Может показаться странным, что я так долго откладывала этот визит, ведь мой отец был психотерапевтом. Но все месяцы после нападения я отказывалась видеть, какое колоссальное воздействие это дело оказывало на мою жизнь. И сдалась только тогда, когда вплотную столкнулась с последствиями и посмотрела правде в глаза.
Все, что я знала о психотерапии в детстве, это то, что в день «Возьми ребенка на свою работу»
[28] дети из других семей ходили с кем-нибудь из своих взрослых на работу, тогда как меня всегда оставляли дома. Отец был занят, помогая людям разобраться с разводами, семейными проблемами, алкоголизмом.
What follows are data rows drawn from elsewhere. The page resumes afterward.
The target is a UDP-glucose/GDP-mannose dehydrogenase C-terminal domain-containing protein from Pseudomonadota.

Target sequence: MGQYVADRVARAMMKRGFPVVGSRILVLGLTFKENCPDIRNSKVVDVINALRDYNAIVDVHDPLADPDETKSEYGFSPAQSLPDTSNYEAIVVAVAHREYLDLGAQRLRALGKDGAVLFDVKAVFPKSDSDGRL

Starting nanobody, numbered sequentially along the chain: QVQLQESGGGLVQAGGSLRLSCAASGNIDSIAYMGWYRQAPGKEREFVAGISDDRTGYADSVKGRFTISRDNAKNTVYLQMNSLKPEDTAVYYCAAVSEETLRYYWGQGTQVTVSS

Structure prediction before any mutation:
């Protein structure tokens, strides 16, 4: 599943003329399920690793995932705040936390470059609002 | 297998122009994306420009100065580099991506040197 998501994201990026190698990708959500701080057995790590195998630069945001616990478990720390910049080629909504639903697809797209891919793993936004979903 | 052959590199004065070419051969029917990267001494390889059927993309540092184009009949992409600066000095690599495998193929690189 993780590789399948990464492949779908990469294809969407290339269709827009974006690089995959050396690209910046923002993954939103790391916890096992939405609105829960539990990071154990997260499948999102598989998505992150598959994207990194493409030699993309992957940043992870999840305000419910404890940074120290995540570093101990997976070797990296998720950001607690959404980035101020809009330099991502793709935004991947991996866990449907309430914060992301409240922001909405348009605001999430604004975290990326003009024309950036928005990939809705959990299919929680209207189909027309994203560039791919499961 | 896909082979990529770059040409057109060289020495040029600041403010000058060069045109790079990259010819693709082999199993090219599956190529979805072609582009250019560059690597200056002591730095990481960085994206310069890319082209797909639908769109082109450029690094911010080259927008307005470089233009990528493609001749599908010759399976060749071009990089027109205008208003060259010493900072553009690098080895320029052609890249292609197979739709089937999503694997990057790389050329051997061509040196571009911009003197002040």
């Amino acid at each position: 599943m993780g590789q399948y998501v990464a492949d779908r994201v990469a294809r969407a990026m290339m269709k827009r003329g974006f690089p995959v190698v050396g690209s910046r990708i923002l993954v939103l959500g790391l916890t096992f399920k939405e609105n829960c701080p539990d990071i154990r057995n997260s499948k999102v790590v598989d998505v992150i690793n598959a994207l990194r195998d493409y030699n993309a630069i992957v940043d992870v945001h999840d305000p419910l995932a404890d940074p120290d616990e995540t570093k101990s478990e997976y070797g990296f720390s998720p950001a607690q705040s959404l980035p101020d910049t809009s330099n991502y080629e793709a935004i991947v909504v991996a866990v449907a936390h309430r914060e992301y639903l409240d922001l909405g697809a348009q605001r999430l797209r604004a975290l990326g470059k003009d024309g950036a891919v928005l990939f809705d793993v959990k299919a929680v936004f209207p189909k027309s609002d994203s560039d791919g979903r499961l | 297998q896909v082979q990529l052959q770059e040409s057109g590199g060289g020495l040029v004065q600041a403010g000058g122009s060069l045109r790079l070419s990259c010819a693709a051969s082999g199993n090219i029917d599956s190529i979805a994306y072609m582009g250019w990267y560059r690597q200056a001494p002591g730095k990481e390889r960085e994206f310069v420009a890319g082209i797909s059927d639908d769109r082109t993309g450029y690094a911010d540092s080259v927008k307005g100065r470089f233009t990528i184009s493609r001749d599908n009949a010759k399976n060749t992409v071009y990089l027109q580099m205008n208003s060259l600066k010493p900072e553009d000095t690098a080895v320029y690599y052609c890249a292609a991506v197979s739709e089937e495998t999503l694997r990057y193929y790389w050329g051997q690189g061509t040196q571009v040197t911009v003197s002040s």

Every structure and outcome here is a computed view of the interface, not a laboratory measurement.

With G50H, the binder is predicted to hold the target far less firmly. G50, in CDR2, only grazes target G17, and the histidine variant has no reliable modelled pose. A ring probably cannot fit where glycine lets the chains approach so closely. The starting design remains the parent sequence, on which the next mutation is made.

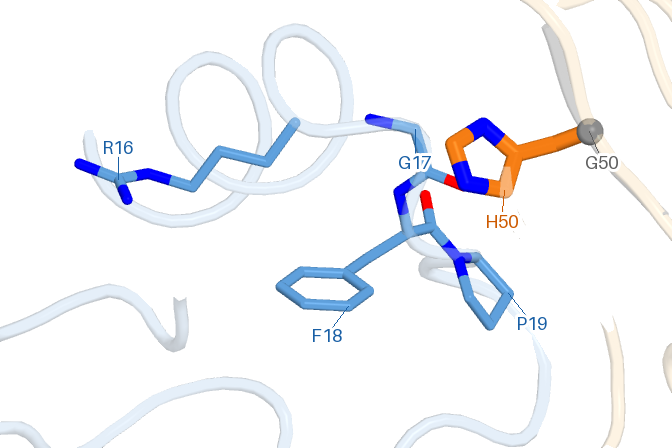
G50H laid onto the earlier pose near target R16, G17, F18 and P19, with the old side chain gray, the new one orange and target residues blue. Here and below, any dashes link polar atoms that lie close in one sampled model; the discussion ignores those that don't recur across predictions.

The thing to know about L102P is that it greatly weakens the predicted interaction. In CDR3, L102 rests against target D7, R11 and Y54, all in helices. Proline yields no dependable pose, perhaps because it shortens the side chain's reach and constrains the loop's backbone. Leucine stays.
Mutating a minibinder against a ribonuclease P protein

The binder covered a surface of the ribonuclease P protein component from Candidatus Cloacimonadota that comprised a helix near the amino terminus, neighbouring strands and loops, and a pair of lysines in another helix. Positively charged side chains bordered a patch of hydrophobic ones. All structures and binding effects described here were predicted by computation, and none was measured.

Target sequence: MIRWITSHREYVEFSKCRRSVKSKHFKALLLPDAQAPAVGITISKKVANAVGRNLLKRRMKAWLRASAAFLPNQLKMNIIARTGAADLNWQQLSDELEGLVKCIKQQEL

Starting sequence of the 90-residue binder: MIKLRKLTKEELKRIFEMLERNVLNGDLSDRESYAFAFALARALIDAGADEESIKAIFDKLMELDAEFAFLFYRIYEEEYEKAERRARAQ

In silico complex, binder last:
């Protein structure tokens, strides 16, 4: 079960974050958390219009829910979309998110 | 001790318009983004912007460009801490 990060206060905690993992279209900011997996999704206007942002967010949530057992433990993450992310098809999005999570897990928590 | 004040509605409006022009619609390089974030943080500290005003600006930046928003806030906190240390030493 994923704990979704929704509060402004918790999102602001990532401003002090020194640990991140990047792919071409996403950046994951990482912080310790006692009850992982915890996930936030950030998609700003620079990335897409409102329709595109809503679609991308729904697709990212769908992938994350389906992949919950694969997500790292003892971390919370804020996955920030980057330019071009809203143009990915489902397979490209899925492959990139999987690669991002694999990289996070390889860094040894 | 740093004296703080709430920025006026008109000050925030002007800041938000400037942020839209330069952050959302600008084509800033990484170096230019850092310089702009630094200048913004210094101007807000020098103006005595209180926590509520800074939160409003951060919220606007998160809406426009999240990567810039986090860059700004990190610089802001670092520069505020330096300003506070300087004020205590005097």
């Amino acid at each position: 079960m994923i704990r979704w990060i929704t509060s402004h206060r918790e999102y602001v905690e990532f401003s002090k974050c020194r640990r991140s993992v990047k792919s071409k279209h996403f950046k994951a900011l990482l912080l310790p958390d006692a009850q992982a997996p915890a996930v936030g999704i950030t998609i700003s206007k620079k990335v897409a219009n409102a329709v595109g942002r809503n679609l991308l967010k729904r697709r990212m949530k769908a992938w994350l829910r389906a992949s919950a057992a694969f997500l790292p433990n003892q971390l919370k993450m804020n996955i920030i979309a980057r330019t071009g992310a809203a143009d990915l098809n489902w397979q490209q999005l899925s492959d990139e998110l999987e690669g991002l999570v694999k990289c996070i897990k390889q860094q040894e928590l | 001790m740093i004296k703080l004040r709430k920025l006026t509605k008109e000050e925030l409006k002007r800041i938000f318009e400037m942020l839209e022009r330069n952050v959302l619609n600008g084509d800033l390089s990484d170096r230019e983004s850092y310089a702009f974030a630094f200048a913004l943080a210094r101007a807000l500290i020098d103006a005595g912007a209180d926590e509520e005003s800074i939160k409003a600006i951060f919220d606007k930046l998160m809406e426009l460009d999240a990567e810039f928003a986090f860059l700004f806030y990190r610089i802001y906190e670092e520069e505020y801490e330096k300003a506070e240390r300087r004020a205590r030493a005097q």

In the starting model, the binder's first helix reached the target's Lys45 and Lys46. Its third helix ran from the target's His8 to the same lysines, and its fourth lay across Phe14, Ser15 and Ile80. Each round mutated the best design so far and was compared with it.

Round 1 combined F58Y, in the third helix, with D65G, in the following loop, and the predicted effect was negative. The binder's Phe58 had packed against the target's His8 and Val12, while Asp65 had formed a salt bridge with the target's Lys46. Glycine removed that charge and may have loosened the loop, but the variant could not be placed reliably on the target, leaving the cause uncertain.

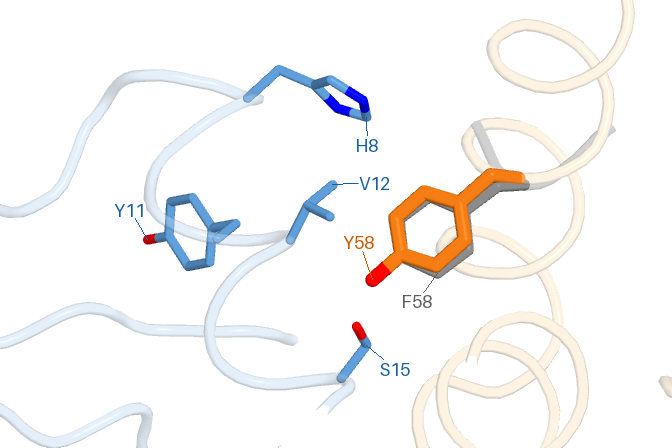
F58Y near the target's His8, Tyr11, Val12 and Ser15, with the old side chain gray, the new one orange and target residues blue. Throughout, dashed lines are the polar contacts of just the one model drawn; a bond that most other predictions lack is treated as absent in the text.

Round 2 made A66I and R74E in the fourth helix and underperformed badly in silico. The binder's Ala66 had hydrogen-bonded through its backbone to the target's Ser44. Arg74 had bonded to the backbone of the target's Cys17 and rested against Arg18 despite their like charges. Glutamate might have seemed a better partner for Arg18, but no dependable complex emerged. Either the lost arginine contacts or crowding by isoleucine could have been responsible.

Будучи ребенком, я думала, он был врачом и лечил травмы головы: если какой человек ударится, мой отец наклеит лейкопластырь и все починит. Еще меня поражало, откуда он знал ответы на любые вопросы. Будто у него был секретный справочник. Но сам отец любил повторять: «Я не даю людям ответов, я лишь направляю их».
Однако каждое воскресное утро мы заезжали в его офис. Я вытирала пыль с деревянных книжных полок. Поливала фикус. Выравнивала граблями песок в саду камней. Раскладывала желтые блокноты. Кормила рыбок. Мне нравились сине-зеленая и розовая галька, рыбки с серебристыми полосками, собирающиеся в оранжевые косяки. Затем я собирала свою жатву — это было моим вознаграждением. Когда люди удобно устраивались в мягких креслах, из их карманов вываливалась всякая мелочь, а я по воскресеньям запускала руку в стык между подушками и доставала оттуда потерянные монетки и жвачки.
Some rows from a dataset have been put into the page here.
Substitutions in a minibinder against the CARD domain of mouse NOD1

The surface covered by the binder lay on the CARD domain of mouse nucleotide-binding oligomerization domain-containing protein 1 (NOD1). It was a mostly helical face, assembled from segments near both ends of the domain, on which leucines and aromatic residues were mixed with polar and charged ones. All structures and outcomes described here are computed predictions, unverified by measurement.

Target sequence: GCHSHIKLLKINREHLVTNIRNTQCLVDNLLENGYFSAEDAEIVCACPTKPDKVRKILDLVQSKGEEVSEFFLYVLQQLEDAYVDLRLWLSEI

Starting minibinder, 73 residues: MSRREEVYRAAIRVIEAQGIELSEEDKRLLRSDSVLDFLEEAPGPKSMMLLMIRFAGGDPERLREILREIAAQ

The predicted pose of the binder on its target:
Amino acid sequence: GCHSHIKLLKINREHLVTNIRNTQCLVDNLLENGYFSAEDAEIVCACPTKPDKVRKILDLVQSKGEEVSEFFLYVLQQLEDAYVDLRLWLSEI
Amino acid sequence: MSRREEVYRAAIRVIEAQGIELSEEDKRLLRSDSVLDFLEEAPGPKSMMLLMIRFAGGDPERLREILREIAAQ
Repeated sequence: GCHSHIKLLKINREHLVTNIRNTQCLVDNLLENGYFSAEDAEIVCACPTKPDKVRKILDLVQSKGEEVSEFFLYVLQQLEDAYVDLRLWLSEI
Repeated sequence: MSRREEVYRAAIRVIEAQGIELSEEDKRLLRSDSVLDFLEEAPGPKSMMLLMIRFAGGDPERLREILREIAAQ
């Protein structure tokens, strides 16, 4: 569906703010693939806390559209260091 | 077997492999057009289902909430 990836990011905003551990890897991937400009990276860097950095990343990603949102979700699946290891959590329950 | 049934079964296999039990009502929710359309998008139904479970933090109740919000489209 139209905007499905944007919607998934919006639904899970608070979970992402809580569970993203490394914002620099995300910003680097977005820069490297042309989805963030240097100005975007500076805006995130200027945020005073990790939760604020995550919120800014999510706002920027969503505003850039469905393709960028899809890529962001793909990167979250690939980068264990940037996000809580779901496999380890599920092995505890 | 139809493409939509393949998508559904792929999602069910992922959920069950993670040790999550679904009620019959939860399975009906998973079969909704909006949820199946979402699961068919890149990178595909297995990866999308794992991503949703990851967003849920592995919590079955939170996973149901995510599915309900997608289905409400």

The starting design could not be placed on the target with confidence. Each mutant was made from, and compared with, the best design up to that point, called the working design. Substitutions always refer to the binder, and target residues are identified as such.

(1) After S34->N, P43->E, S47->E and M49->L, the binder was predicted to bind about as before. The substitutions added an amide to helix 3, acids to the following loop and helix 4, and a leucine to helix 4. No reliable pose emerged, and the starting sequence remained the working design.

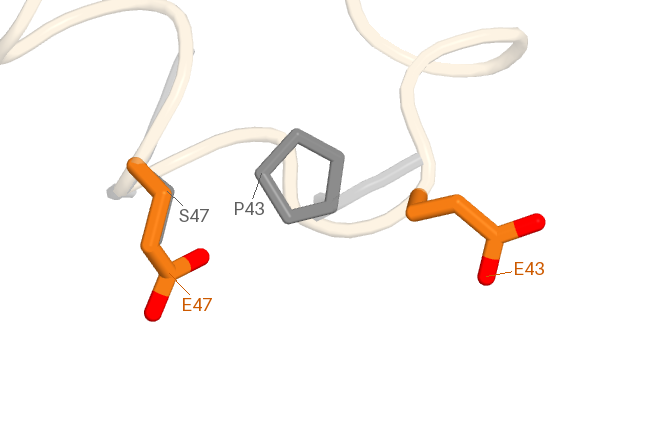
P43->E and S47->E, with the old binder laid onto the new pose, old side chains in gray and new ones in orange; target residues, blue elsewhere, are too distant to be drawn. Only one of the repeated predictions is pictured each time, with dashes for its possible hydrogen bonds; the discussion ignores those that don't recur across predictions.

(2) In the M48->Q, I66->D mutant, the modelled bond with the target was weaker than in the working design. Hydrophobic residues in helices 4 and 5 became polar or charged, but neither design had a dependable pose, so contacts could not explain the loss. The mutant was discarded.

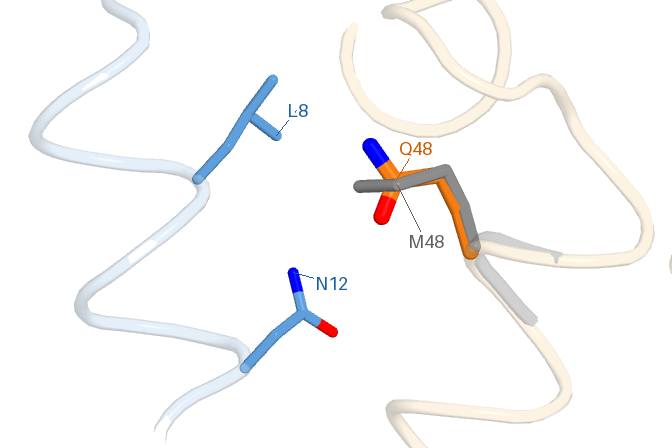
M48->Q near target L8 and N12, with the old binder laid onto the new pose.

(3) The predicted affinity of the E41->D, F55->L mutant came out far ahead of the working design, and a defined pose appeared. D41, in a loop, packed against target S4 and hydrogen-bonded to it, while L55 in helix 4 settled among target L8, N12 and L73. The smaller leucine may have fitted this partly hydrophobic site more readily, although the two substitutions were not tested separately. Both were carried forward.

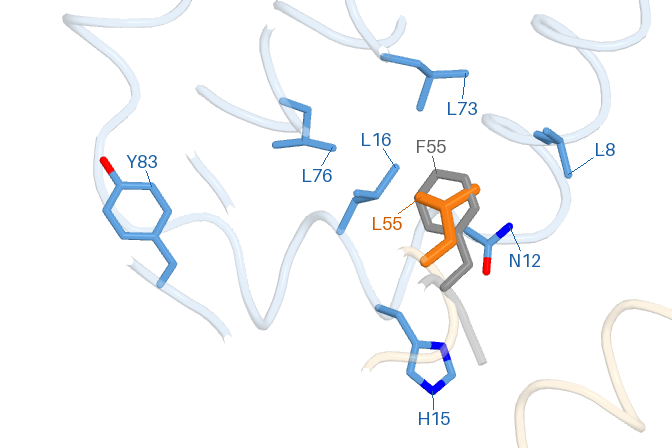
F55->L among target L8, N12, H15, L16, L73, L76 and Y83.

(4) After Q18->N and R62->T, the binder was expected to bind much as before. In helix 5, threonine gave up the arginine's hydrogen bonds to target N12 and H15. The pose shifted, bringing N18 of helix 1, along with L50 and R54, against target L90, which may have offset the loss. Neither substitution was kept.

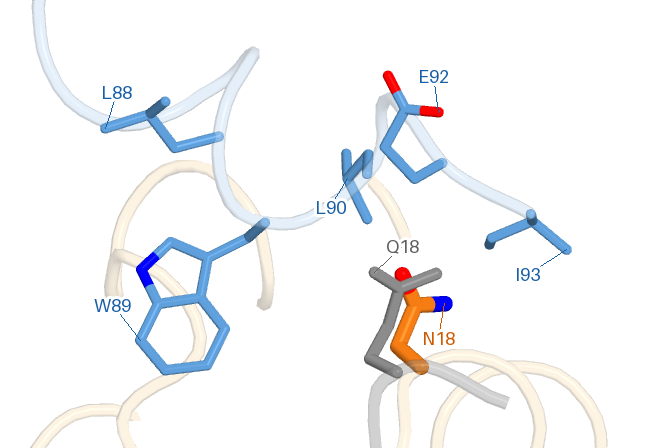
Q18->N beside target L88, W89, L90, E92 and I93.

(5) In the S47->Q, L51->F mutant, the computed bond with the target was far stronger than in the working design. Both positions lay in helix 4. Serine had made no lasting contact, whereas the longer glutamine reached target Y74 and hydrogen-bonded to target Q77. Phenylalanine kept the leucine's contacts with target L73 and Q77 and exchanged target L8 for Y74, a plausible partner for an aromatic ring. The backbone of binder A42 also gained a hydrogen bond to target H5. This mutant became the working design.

Мне хотелось быть одной из рыбок, хотелось подслушивать тайны, которые доверяли моему отцу. За час ему могли рассказать что угодно, люди плакали, говорили то, что никогда не открыли бы в обычной жизни, потом время заканчивалось, они брали себя в руки и возвращались в свой суетный мир.
Но все те люди, которых я представляла в отцовском кабинете, совершенно не походили на меня. Они были взрослыми, мужчины — в галстуках, женщины — с красивыми сумочками и безупречным маникюром. А я просто кормила там рыбок и никогда не сидела в этих креслах. Я позвонила и договорилась о встрече с психотерапевтом из организации «Женщины против насилия». Высокое здание. В журнале со списком входящих посетителей свое имя я написала неразборчиво, опасаясь, что меня могут отследить. Диван кремового цвета. Кудрявая шатенка Деб с голубыми глазами. Листочки с записками на приставном столике. Несколько цветущих кактусов. Гобелен с изображением скамеек. Тихо, спокойно, непринужденно. Здесь мне будет хорошо.